(WHAT YOU NEED TO DO): Restate all entries exactly. Skip the images.

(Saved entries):
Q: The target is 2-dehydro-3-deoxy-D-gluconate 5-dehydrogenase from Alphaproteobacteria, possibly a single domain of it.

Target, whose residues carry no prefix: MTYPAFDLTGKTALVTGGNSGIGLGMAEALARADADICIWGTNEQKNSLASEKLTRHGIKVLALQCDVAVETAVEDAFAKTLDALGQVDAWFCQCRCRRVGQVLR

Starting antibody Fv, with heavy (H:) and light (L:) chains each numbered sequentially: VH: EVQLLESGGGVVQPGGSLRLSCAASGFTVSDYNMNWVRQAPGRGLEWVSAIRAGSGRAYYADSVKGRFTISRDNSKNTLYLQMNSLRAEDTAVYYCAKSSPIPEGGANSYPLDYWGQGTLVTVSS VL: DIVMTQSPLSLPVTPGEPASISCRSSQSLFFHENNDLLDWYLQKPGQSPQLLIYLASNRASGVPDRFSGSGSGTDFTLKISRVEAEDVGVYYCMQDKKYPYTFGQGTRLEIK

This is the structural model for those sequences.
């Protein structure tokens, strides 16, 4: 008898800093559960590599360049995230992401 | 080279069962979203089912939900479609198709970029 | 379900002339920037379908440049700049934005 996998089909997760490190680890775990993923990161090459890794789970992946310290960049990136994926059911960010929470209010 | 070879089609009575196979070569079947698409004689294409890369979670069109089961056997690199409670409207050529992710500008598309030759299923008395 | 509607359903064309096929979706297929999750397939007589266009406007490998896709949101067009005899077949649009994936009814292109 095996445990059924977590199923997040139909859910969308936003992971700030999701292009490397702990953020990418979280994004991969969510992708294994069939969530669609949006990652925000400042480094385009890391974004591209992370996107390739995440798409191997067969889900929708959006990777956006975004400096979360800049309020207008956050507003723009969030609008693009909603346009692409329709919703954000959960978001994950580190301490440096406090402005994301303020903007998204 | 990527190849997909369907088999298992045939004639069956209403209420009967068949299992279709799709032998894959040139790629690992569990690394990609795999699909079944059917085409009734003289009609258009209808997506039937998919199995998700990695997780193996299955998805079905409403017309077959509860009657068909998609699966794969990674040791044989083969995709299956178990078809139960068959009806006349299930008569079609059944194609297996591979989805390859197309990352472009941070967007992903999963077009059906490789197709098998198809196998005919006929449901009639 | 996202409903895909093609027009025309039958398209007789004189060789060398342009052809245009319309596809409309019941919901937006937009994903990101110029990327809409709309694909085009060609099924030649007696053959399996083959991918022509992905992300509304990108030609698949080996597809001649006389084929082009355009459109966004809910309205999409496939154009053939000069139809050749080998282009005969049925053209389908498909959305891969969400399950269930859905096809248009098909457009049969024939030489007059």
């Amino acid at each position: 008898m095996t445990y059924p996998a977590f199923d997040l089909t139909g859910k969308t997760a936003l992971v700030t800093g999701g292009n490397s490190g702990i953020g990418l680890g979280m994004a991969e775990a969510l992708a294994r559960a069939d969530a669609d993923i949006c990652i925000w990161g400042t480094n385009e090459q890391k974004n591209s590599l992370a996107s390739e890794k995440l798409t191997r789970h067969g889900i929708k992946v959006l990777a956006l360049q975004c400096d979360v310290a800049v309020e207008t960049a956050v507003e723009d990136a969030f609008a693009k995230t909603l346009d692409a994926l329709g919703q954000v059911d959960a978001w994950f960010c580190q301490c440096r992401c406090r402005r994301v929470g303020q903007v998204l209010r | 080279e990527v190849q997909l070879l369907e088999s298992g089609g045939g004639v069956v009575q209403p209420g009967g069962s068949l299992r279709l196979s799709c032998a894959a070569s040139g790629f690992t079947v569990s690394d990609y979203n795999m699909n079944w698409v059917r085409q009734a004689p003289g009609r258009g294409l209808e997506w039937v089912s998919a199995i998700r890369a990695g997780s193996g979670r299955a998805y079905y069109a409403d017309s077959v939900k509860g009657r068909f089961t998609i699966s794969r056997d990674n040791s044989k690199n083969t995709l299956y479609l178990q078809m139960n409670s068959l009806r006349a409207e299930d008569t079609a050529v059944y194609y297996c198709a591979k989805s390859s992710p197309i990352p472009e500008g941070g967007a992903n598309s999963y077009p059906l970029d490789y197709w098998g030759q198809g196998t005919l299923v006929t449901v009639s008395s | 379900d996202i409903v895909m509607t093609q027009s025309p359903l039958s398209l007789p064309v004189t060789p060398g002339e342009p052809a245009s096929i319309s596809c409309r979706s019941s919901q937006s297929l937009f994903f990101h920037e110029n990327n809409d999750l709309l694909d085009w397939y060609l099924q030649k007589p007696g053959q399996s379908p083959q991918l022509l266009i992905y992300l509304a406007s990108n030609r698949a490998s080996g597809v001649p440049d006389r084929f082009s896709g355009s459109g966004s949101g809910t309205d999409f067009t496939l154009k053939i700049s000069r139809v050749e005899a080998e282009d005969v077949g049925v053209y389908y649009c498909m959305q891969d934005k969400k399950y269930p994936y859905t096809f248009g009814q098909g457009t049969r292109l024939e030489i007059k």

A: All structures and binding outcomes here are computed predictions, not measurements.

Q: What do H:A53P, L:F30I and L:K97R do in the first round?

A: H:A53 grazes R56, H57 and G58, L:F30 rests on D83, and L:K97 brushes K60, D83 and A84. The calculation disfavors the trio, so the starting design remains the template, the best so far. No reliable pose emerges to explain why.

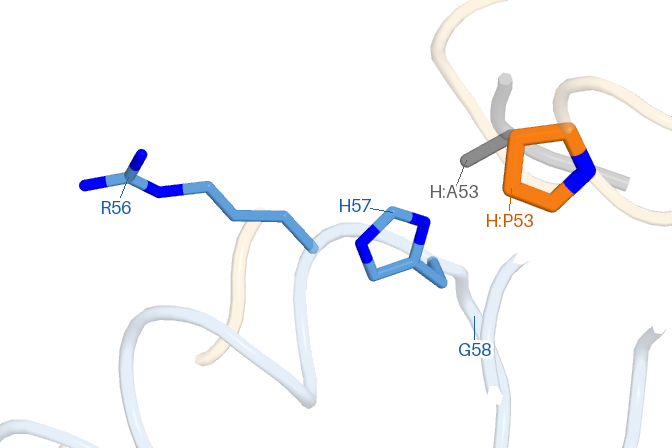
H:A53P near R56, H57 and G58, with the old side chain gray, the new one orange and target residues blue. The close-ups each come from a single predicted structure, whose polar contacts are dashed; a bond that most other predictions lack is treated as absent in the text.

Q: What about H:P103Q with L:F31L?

(RESULT OF THIS EXERCISE):
Q: The target is 2-dehydro-3-deoxy-D-gluconate 5-dehydrogenase from Alphaproteobacteria, possibly a single domain of it.

Target, whose residues carry no prefix: MTYPAFDLTGKTALVTGGNSGIGLGMAEALARADADICIWGTNEQKNSLASEKLTRHGIKVLALQCDVAVETAVEDAFAKTLDALGQVDAWFCQCRCRRVGQVLR

Starting antibody Fv, with heavy (H:) and light (L:) chains each numbered sequentially: VH: EVQLLESGGGVVQPGGSLRLSCAASGFTVSDYNMNWVRQAPGRGLEWVSAIRAGSGRAYYADSVKGRFTISRDNSKNTLYLQMNSLRAEDTAVYYCAKSSPIPEGGANSYPLDYWGQGTLVTVSS VL: DIVMTQSPLSLPVTPGEPASISCRSSQSLFFHENNDLLDWYLQKPGQSPQLLIYLASNRASGVPDRFSGSGSGTDFTLKISRVEAEDVGVYYCMQDKKYPYTFGQGTRLEIK

This is the structural model for those sequences.
């Protein structure tokens, strides 16, 4: 008898800093559960590599360049995230992401 | 080279069962979203089912939900479609198709970029 | 379900002339920037379908440049700049934005 996998089909997760490190680890775990993923990161090459890794789970992946310290960049990136994926059911960010929470209010 | 070879089609009575196979070569079947698409004689294409890369979670069109089961056997690199409670409207050529992710500008598309030759299923008395 | 509607359903064309096929979706297929999750397939007589266009406007490998896709949101067009005899077949649009994936009814292109 095996445990059924977590199923997040139909859910969308936003992971700030999701292009490397702990953020990418979280994004991969969510992708294994069939969530669609949006990652925000400042480094385009890391974004591209992370996107390739995440798409191997067969889900929708959006990777956006975004400096979360800049309020207008956050507003723009969030609008693009909603346009692409329709919703954000959960978001994950580190301490440096406090402005994301303020903007998204 | 990527190849997909369907088999298992045939004639069956209403209420009967068949299992279709799709032998894959040139790629690992569990690394990609795999699909079944059917085409009734003289009609258009209808997506039937998919199995998700990695997780193996299955998805079905409403017309077959509860009657068909998609699966794969990674040791044989083969995709299956178990078809139960068959009806006349299930008569079609059944194609297996591979989805390859197309990352472009941070967007992903999963077009059906490789197709098998198809196998005919006929449901009639 | 996202409903895909093609027009025309039958398209007789004189060789060398342009052809245009319309596809409309019941919901937006937009994903990101110029990327809409709309694909085009060609099924030649007696053959399996083959991918022509992905992300509304990108030609698949080996597809001649006389084929082009355009459109966004809910309205999409496939154009053939000069139809050749080998282009005969049925053209389908498909959305891969969400399950269930859905096809248009098909457009049969024939030489007059």
């Amino acid at each position: 008898m095996t445990y059924p996998a977590f199923d997040l089909t139909g859910k969308t997760a936003l992971v700030t800093g999701g292009n490397s490190g702990i953020g990418l680890g979280m994004a991969e775990a969510l992708a294994r559960a069939d969530a669609d993923i949006c990652i925000w990161g400042t480094n385009e090459q890391k974004n591209s590599l992370a996107s390739e890794k995440l798409t191997r789970h067969g889900i929708k992946v959006l990777a956006l360049q975004c400096d979360v310290a800049v309020e207008t960049a956050v507003e723009d990136a969030f609008a693009k995230t909603l346009d692409a994926l329709g919703q954000v059911d959960a978001w994950f960010c580190q301490c440096r992401c406090r402005r994301v929470g303020q903007v998204l209010r | 080279e990527v190849q997909l070879l369907e088999s298992g089609g045939g004639v069956v009575q209403p209420g009967g069962s068949l299992r279709l196979s799709c032998a894959a070569s040139g790629f690992t079947v569990s690394d990609y979203n795999m699909n079944w698409v059917r085409q009734a004689p003289g009609r258009g294409l209808e997506w039937v089912s998919a199995i998700r890369a990695g997780s193996g979670r299955a998805y079905y069109a409403d017309s077959v939900k509860g009657r068909f089961t998609i699966s794969r056997d990674n040791s044989k690199n083969t995709l299956y479609l178990q078809m139960n409670s068959l009806r006349a409207e299930d008569t079609a050529v059944y194609y297996c198709a591979k989805s390859s992710p197309i990352p472009e500008g941070g967007a992903n598309s999963y077009p059906l970029d490789y197709w098998g030759q198809g196998t005919l299923v006929t449901v009639s008395s | 379900d996202i409903v895909m509607t093609q027009s025309p359903l039958s398209l007789p064309v004189t060789p060398g002339e342009p052809a245009s096929i319309s596809c409309r979706s019941s919901q937006s297929l937009f994903f990101h920037e110029n990327n809409d999750l709309l694909d085009w397939y060609l099924q030649k007589p007696g053959q399996s379908p083959q991918l022509l266009i992905y992300l509304a406007s990108n030609r698949a490998s080996g597809v001649p440049d006389r084929f082009s896709g355009s459109g966004s949101g809910t309205d999409f067009t496939l154009k053939i700049s000069r139809v050749e005899a080998e282009d005969v077949g049925v053209y389908y649009c498909m959305q891969d934005k969400k399950y269930p994936y859905t096809f248009g009814q098909g457009t049969r292109l024939e030489i007059k």

A: All structures and binding outcomes here are computed predictions, not measurements.

Q: What do H:A53P, L:F30I and L:K97R do in the first round?

A: H:A53 grazes R56, H57 and G58, L:F30 rests on D83, and L:K97 brushes K60, D83 and A84. The calculation disfavors the trio, so the starting design remains the template, the best so far. No reliable pose emerges to explain why.

H:A53P near R56, H57 and G58, with the old side chain gray, the new one orange and target residues blue. The close-ups each come from a single predicted structure, whose polar contacts are dashed; a bond that most other predictions lack is treated as absent in the text.

Q: What about H:P103Q with L:F31L?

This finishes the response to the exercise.